The submission is based on data from several phase II studies (CITADEL-203, -204, and -205) evaluating parsaclisib as a treatment for relapsed or refractory non-Hodgkin lymphomas. Parsaclisib was generally well tolerated in all studies, with a manageable safety profile.
Confirmatory phase III studies are in preparation for parsaclisib in patients with mantle cell lymphoma (CITADEL-310) and relapsed or refractory follicular lymphoma and marginal zone lymphoma (CITADEL-302).

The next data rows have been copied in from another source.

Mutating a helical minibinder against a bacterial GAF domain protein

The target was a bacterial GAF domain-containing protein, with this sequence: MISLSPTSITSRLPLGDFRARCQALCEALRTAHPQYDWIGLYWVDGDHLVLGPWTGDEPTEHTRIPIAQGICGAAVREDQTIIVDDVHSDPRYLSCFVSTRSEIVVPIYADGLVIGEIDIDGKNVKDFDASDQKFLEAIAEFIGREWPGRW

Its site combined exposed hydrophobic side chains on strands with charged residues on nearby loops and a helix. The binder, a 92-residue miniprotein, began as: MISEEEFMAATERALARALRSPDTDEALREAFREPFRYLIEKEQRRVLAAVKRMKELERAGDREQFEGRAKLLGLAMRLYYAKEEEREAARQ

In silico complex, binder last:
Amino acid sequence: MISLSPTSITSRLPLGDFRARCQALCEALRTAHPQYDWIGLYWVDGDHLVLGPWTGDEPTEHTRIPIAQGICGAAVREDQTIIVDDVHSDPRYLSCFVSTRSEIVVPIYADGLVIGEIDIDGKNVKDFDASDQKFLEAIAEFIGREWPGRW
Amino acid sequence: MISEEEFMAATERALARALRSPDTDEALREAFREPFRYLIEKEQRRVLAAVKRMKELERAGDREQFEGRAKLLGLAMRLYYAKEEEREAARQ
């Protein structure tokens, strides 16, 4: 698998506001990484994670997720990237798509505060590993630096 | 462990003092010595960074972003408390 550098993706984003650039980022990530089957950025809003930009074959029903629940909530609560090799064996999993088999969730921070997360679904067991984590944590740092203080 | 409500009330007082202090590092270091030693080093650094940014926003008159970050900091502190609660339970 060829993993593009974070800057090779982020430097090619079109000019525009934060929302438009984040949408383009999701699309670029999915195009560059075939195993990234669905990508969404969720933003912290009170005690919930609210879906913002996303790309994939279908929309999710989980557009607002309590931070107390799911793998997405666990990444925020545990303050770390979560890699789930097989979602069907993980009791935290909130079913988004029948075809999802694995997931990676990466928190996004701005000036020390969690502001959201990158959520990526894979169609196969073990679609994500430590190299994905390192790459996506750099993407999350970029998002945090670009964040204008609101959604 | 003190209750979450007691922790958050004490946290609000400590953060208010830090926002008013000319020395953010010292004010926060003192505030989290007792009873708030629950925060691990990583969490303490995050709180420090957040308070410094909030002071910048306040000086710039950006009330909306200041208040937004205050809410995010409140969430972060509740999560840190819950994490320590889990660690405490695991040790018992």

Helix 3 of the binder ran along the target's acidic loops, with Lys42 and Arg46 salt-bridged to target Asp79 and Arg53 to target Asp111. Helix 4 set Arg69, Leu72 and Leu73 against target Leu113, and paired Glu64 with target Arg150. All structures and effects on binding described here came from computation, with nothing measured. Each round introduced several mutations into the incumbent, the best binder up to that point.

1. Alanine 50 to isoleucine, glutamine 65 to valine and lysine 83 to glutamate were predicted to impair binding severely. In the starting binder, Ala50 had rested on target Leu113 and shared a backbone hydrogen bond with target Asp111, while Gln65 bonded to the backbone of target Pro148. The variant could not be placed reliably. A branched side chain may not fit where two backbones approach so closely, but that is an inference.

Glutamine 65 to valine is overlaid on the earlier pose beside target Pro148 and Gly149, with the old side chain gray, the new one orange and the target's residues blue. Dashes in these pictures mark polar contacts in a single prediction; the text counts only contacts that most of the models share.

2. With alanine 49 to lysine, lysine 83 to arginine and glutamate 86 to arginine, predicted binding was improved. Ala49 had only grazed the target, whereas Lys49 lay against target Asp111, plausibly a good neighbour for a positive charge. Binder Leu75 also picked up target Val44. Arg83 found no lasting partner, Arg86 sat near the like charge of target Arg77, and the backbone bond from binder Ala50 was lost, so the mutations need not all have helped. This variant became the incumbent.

Breakthrough Therapy Designation for Repotrectinib in Pretreated Patients with NTRK-Positive Advanced Solid Tumors
The FDA granted Breakthrough Therapy designation to repotrectinib—a small (low molecular–weight), macrocyclic tyrosine kinase inhibitor of ROS1, TRK, and ALK—for the treatment of patients with advanced solid tumors that have an NTRK gene fusion whose disease has progressed following treatment with one or two prior TRK tyrosine kinase inhibitors, with or without prior chemotherapy, and have no satisfactory alternative treatments.

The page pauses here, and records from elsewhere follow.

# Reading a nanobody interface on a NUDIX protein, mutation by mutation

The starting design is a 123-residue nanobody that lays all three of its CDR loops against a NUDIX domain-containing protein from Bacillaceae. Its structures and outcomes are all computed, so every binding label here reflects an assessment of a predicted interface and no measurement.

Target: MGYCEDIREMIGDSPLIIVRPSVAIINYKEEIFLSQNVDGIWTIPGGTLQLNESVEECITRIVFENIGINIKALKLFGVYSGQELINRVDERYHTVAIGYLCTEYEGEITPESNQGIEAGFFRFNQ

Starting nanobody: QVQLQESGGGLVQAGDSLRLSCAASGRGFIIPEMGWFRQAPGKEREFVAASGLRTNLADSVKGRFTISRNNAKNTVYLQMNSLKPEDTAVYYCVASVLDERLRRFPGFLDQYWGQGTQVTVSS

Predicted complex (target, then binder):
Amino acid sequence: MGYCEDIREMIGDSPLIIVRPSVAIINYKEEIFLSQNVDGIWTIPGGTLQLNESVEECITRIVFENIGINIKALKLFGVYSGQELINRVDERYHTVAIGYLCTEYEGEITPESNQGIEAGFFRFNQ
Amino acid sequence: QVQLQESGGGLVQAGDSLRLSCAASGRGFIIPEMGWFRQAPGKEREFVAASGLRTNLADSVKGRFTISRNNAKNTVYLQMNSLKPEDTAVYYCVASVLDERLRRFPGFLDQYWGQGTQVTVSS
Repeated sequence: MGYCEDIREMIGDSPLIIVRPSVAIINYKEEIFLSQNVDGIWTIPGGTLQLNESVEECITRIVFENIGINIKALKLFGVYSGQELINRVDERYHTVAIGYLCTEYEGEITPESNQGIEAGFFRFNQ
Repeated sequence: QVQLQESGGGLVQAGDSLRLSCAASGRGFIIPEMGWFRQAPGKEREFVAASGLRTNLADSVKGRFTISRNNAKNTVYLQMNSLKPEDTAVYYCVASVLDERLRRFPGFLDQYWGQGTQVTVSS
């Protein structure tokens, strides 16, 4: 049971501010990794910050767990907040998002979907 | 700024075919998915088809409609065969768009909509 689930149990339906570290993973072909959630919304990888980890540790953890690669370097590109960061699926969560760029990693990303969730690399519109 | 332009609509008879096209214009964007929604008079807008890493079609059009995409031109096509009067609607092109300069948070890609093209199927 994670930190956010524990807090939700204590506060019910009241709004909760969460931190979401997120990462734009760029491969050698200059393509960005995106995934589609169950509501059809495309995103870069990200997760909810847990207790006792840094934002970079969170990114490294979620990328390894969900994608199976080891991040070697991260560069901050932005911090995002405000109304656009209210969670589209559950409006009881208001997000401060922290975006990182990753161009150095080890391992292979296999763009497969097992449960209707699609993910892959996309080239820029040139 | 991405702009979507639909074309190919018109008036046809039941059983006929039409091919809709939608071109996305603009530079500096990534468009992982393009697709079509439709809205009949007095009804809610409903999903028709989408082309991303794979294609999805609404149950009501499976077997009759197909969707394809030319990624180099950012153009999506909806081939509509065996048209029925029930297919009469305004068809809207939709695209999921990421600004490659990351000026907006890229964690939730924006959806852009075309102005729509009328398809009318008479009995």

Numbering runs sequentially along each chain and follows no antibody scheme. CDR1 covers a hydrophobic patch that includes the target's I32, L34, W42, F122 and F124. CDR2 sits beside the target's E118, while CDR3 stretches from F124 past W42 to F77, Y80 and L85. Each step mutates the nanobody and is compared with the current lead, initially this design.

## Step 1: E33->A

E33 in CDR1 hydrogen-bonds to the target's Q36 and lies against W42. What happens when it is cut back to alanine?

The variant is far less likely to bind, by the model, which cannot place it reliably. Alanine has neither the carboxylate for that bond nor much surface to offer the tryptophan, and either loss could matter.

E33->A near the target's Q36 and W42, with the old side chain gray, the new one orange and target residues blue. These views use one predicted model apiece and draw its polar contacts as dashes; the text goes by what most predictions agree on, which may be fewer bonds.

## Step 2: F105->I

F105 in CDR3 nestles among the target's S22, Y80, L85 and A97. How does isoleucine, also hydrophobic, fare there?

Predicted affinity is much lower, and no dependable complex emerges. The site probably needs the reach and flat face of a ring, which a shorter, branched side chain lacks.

Additional clinical data from the TRIDENT-1 study of repotrectinib were presented during the AACR-NCI-EORTC Virtual International Conference on Molecular Targets and Cancer Therapeutics (Abstract P224).
Fast Track Designation for Nemvaleukin Alfa in Combination With Pembrolizumab for Platinum-Resistant Ovarian Cancer
The FDA granted Fast Track designation to nemvaleukin alfa (nemvaleukin), a novel, investigational, engineered interleukin-2 (IL-2) variant immunotherapy, in combination with pembrolizumab, an anti–PD-1 antibody, for the treatment of platinum-resistant ovarian cancer.

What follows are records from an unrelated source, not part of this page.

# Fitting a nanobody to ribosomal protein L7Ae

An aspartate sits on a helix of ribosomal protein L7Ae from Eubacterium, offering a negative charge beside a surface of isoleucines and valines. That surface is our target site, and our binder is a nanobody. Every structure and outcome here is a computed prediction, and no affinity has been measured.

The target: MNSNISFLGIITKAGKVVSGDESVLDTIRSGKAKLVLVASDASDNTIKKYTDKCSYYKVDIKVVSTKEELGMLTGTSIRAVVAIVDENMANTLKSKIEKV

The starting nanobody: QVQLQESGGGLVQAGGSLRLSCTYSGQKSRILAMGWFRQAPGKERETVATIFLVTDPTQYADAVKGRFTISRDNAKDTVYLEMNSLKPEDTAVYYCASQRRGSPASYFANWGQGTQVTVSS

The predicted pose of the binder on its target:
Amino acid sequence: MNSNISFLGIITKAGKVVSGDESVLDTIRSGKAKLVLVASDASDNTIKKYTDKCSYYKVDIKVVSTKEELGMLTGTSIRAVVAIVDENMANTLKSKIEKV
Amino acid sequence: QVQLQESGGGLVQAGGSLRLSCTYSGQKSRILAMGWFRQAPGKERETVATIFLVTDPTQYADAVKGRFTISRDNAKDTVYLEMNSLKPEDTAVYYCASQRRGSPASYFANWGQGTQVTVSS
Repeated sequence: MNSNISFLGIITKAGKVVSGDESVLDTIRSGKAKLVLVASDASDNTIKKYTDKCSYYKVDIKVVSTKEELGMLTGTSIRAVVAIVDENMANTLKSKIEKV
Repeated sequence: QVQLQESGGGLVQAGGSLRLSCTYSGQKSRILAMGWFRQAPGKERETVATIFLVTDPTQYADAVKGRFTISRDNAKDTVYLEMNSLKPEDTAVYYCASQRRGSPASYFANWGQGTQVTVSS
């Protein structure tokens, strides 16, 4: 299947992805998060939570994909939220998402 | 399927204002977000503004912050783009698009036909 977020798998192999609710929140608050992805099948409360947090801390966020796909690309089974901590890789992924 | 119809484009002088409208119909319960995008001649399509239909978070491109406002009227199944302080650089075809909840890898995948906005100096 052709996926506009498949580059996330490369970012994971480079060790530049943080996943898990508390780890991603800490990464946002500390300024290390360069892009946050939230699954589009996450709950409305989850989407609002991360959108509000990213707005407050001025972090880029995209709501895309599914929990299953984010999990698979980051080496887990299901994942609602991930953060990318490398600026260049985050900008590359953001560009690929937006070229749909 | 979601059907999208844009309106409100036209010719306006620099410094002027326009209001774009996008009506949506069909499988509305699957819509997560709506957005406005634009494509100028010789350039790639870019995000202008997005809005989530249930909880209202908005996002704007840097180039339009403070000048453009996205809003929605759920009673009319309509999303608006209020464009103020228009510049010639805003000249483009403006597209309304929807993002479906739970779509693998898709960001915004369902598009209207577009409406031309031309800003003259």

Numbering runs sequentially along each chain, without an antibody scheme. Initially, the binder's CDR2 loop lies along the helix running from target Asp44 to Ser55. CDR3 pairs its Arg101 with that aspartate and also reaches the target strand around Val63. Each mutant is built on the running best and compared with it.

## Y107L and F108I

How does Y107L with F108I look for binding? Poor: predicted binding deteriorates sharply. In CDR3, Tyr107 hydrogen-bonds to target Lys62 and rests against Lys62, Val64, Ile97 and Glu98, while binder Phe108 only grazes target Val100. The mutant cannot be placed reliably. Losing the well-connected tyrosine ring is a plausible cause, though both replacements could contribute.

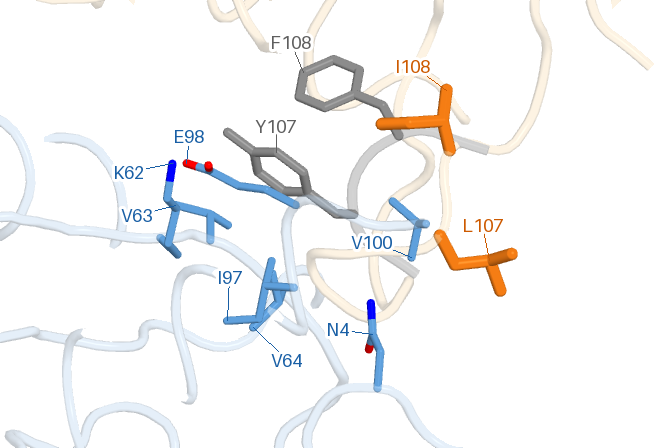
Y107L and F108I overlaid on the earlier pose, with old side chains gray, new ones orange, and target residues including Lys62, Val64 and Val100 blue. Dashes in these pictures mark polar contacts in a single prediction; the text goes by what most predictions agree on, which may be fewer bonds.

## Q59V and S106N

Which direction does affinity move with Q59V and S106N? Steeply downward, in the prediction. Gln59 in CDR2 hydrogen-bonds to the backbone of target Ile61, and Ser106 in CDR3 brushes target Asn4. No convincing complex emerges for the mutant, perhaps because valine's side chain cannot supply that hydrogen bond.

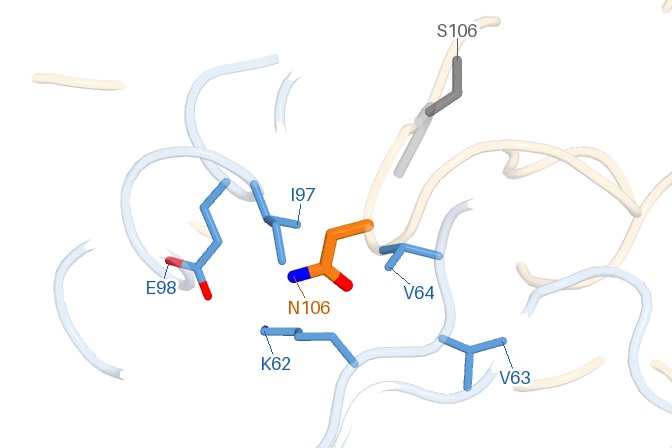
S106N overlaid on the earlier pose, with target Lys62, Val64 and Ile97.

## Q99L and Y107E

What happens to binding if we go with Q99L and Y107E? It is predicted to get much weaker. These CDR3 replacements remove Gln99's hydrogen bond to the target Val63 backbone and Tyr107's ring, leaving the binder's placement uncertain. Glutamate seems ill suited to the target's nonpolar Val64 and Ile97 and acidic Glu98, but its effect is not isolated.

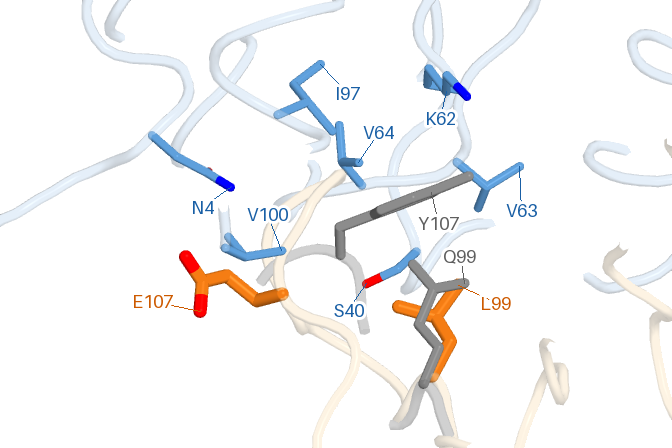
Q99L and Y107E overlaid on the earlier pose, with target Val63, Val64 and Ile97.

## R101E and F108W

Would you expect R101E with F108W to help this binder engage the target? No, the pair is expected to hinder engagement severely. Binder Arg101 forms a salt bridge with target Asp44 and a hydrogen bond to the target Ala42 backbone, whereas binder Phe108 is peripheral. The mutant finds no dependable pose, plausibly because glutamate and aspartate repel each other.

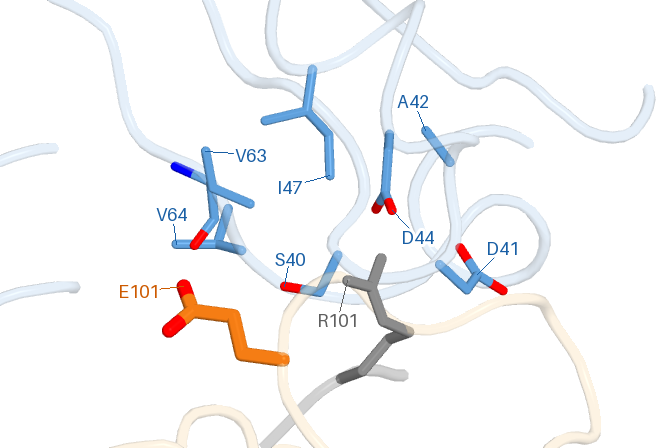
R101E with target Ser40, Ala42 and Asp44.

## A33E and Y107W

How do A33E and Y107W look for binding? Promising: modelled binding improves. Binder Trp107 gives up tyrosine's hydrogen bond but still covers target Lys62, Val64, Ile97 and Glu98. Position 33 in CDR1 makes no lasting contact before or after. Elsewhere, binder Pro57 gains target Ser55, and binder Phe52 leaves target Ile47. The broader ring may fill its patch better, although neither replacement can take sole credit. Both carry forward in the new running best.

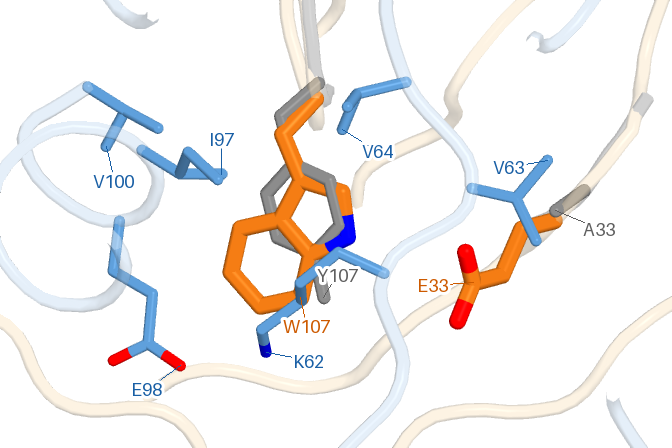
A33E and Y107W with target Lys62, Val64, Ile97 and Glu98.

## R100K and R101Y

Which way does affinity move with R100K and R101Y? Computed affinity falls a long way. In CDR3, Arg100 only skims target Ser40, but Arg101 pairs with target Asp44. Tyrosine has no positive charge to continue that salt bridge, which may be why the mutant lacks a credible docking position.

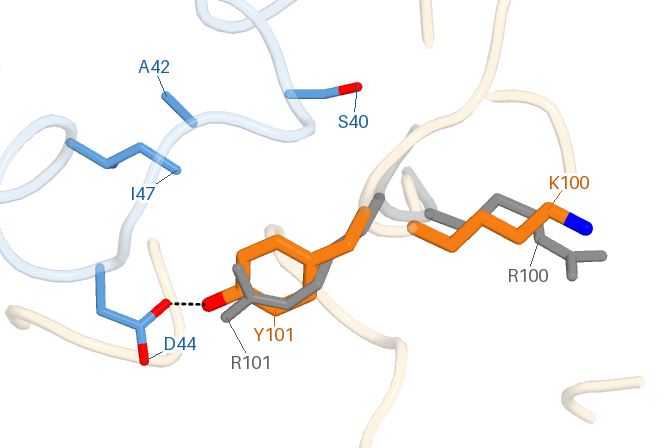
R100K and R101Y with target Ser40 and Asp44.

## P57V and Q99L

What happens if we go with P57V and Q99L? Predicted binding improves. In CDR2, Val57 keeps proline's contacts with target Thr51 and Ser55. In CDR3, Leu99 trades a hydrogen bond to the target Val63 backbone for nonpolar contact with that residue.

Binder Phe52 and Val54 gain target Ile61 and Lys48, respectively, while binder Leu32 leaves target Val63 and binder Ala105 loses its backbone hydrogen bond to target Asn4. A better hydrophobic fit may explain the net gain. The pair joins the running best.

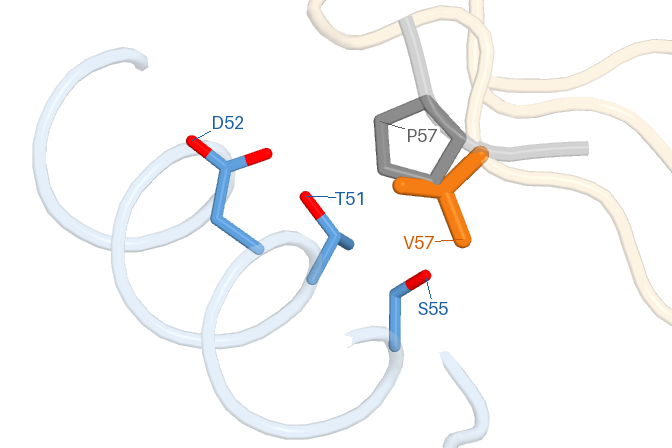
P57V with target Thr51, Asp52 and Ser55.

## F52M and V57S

Nemvaleukin is an investigational, novel, engineered fusion protein comprised of modified IL-2 and the high affinity IL-2 alpha receptor chain, designed to preferentially expand tumor-killing immune cells while avoiding the activation of immunosuppressive cells by selectively binding to the intermediate-affinity IL-2 receptor complex. The selectivity of nemvaleukin is designed to leverage the proven antitumor effects of existing IL-2 therapy while mitigating certain limitations.
A phase III trial, ARTISTRY-7 (ClinicalTrials.gov identifier: NCT05092360) was recently initiated to further study the combination.
Dual Fast Track Designation for UV1 in Advanced Malignant Melanoma
The universal cancer vaccine, UV1, has received Fast Track designation from the FDA for the treatment of unresectable or metastatic melanoma—either in combination with pembrolizumab or ipilimumab. UV1 is currently being evaluated in combination with these checkpoint inhibitors as a first-line treatment for unresectable or metastatic melanoma in a phase II study named INITIUM (ClinicalTrials.gov identifier: NCT04382664).
The Fast Track designation is based on data from two separate phase I trials of UV1 in combination with checkpoint inhibitors, either with pembrolizumab (anti-PD-1) or with ipilimumab (anti–CTLA-4). According to their findings, UV1 in combination with pembrolizumab as first-line treatment in advanced melanoma was shown to be safe, with promising early efficacy data; an objective response rate of 57% was reached, with 30% of patients achieving a complete response. At 24-month follow-up, 80% of patients were alive. In addition, data published by Brunsvig et al in Frontiers in Immunology demonstrated that UV1 in combination with ipilimumab was safe and showed signals of prolonged efficacy in advanced melanoma, with patients treated with the combination achieving an overall response rate of 33% and a 5-year overall survival rate of 50%.The content in this post has not been reviewed by the American Society of Clinical Oncology, Inc. (ASCO®) and does not necessarily reflect the ideas and opinions of ASCO®.